TASK INSTRUCTIONS:
Within the records that follow, find every line containing the string "were". Copy those lines.

[Dataset items]

»»

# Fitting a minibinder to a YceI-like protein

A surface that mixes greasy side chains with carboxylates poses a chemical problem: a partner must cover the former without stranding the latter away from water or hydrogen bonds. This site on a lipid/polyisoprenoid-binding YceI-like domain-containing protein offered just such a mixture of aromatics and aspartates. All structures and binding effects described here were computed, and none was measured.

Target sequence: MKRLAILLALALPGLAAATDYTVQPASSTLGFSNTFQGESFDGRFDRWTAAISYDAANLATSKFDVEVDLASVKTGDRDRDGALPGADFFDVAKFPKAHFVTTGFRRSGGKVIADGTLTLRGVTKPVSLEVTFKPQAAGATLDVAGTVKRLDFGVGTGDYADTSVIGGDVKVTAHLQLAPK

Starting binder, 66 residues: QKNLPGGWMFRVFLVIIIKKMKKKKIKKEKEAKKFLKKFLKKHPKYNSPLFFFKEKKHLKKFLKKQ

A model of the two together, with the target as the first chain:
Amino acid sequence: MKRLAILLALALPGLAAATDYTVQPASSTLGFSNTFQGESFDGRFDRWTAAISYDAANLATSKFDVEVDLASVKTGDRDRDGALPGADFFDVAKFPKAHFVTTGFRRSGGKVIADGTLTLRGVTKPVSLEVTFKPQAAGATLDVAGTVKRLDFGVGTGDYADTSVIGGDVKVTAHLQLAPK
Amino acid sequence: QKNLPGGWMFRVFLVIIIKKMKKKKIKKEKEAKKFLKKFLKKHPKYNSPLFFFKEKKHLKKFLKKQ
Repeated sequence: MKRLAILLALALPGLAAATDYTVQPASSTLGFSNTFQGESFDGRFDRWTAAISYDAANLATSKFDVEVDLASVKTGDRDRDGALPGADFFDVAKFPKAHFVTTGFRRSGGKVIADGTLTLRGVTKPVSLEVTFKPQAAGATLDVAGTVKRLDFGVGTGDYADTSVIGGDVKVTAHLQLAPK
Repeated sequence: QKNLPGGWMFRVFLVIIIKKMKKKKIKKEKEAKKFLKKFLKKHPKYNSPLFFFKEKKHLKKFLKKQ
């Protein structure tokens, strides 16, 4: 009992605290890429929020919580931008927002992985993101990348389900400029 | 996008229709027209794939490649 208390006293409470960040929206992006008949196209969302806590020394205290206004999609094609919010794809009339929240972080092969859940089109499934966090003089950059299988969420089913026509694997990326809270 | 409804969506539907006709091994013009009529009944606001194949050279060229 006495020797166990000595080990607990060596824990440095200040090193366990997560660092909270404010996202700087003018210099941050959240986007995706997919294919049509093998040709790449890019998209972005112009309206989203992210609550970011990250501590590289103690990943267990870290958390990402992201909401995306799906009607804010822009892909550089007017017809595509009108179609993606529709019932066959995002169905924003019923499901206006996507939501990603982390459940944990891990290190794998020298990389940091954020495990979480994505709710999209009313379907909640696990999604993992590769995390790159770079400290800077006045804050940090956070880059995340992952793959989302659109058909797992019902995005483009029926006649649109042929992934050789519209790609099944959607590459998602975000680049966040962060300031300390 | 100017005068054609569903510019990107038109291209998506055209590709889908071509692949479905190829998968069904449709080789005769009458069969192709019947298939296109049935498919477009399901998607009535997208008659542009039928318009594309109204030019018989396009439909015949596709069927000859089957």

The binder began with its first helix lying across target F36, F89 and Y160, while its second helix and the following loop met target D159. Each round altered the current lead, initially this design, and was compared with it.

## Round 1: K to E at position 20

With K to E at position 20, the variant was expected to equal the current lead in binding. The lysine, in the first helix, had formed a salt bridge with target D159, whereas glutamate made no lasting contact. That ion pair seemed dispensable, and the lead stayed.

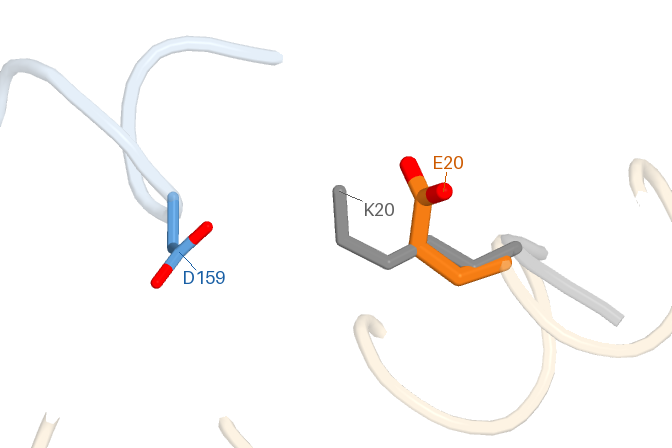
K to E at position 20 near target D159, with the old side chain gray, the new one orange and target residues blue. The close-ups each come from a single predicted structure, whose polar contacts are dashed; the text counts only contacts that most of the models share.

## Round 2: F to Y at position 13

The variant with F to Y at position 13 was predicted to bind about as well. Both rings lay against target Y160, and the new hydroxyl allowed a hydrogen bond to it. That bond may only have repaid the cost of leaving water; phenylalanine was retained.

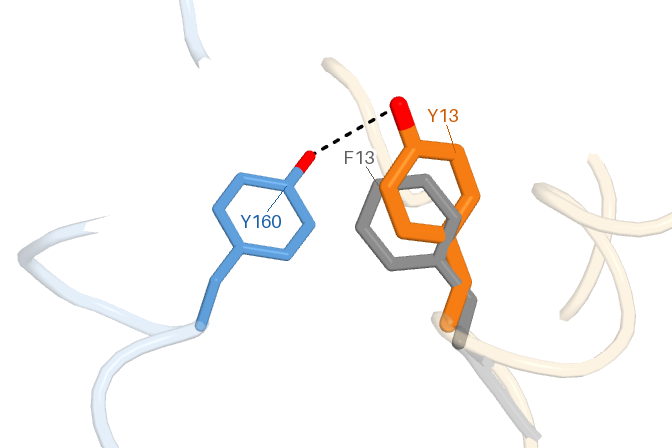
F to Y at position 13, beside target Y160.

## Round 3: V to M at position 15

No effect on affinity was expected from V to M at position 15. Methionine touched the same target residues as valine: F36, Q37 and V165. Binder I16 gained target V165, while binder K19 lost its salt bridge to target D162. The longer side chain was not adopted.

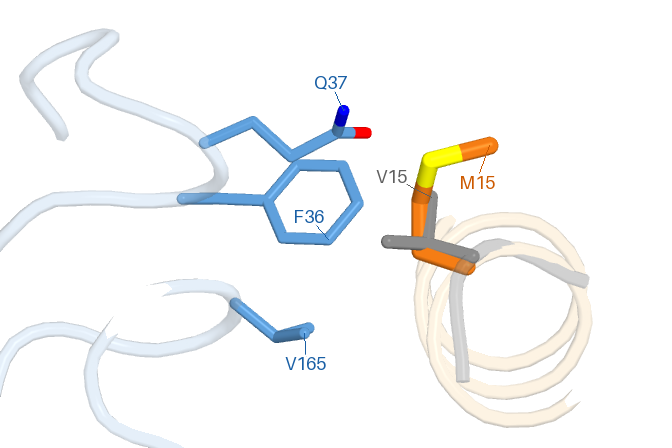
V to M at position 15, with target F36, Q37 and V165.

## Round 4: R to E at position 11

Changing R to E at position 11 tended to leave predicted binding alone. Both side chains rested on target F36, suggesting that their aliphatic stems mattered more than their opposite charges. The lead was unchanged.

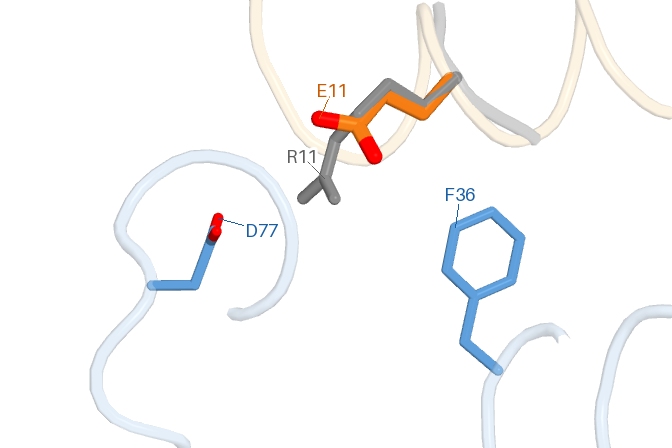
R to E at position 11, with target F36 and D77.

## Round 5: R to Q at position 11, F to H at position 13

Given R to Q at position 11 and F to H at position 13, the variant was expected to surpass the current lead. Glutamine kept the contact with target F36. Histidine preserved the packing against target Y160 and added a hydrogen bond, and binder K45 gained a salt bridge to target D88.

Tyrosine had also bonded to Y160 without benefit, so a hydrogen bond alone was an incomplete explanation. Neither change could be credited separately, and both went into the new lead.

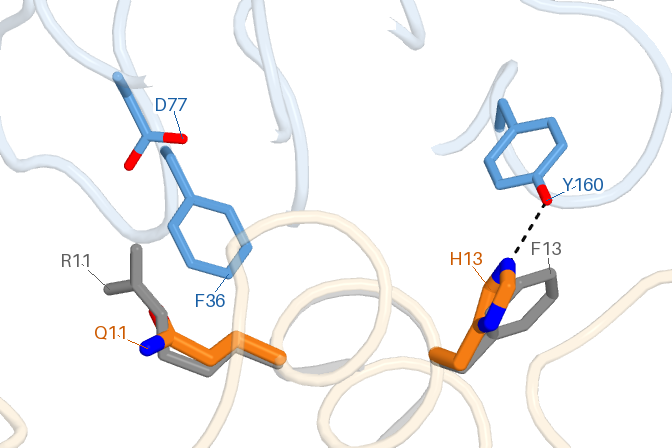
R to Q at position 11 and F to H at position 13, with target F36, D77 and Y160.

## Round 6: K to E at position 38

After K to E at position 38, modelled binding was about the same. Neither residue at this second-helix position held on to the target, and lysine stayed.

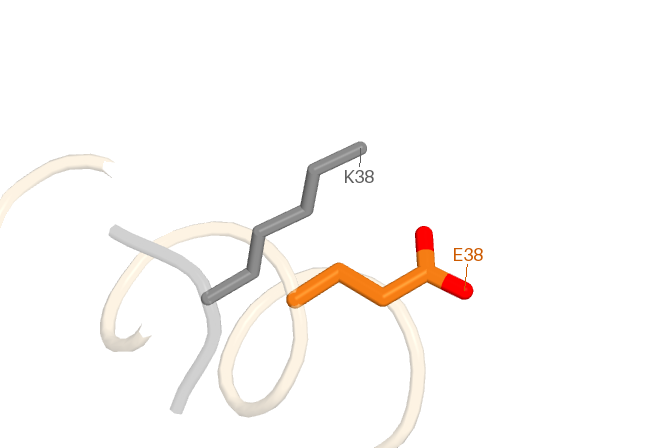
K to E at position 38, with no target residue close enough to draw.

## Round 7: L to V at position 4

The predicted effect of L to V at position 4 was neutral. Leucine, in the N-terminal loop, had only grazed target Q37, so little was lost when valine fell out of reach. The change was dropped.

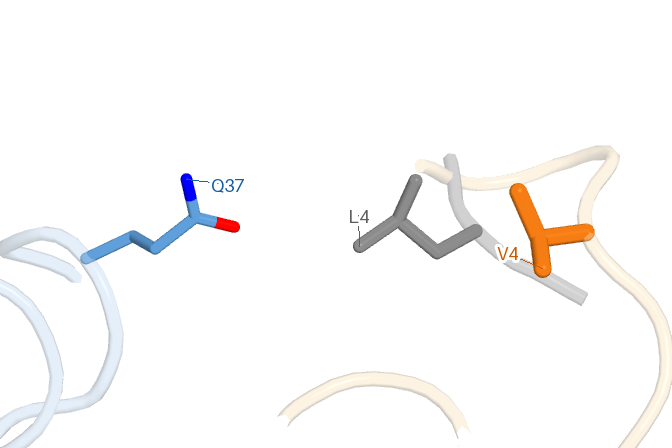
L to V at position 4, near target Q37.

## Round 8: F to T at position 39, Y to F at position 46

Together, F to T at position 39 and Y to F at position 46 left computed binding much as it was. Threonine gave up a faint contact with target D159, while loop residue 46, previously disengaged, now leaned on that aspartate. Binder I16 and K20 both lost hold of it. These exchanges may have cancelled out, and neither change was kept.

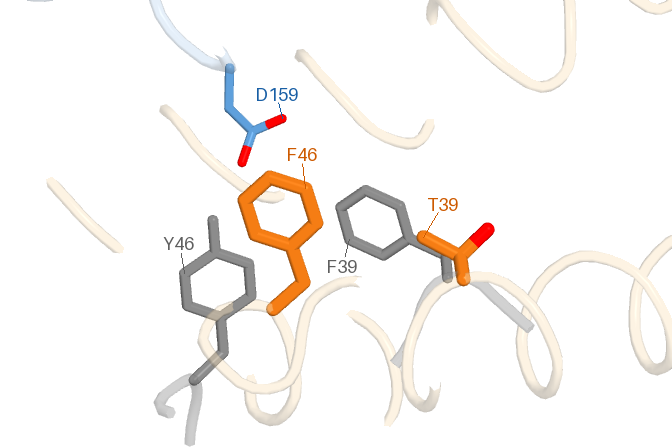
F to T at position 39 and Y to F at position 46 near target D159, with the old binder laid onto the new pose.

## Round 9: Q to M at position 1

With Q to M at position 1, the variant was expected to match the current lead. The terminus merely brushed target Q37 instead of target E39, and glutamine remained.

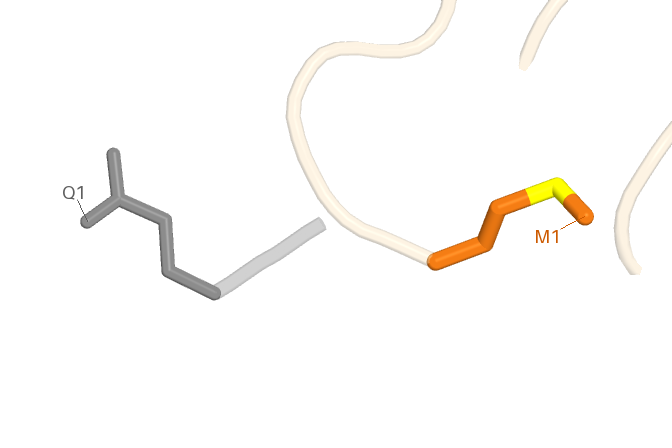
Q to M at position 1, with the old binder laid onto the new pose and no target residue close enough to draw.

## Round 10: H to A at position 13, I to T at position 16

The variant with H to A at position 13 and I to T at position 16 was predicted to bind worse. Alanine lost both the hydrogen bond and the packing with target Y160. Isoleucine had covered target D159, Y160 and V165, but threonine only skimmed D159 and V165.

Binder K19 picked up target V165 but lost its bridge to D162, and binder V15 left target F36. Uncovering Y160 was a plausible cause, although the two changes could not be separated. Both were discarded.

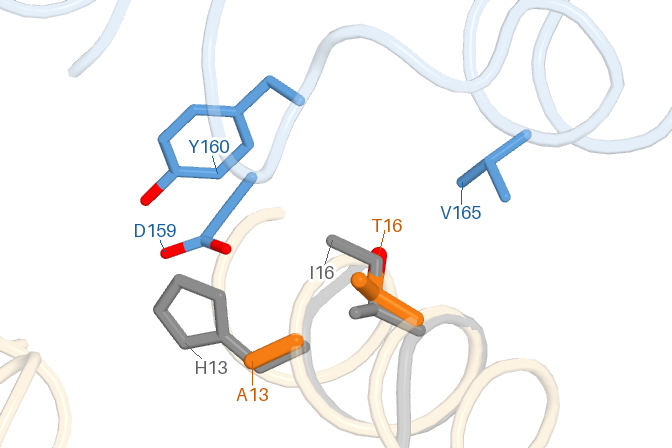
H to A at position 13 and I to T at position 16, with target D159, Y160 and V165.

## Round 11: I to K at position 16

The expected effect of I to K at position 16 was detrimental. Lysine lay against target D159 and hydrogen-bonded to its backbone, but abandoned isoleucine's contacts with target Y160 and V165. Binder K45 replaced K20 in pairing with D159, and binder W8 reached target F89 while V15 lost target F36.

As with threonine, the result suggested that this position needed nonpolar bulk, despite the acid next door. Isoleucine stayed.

««

WRITTEN RESPONSE:
A surface that mixes greasy side chains with carboxylates poses a chemical problem: a partner must cover the former without stranding the latter away from water or hydrogen bonds. This site on a lipid/polyisoprenoid-binding YceI-like domain-containing protein offered just such a mixture of aromatics and aspartates. All structures and binding effects described here were computed, and none was measured.
Binder K19 picked up target V165 but lost its bridge to D162, and binder V15 left target F36. Uncovering Y160 was a plausible cause, although the two changes could not be separated. Both were discarded.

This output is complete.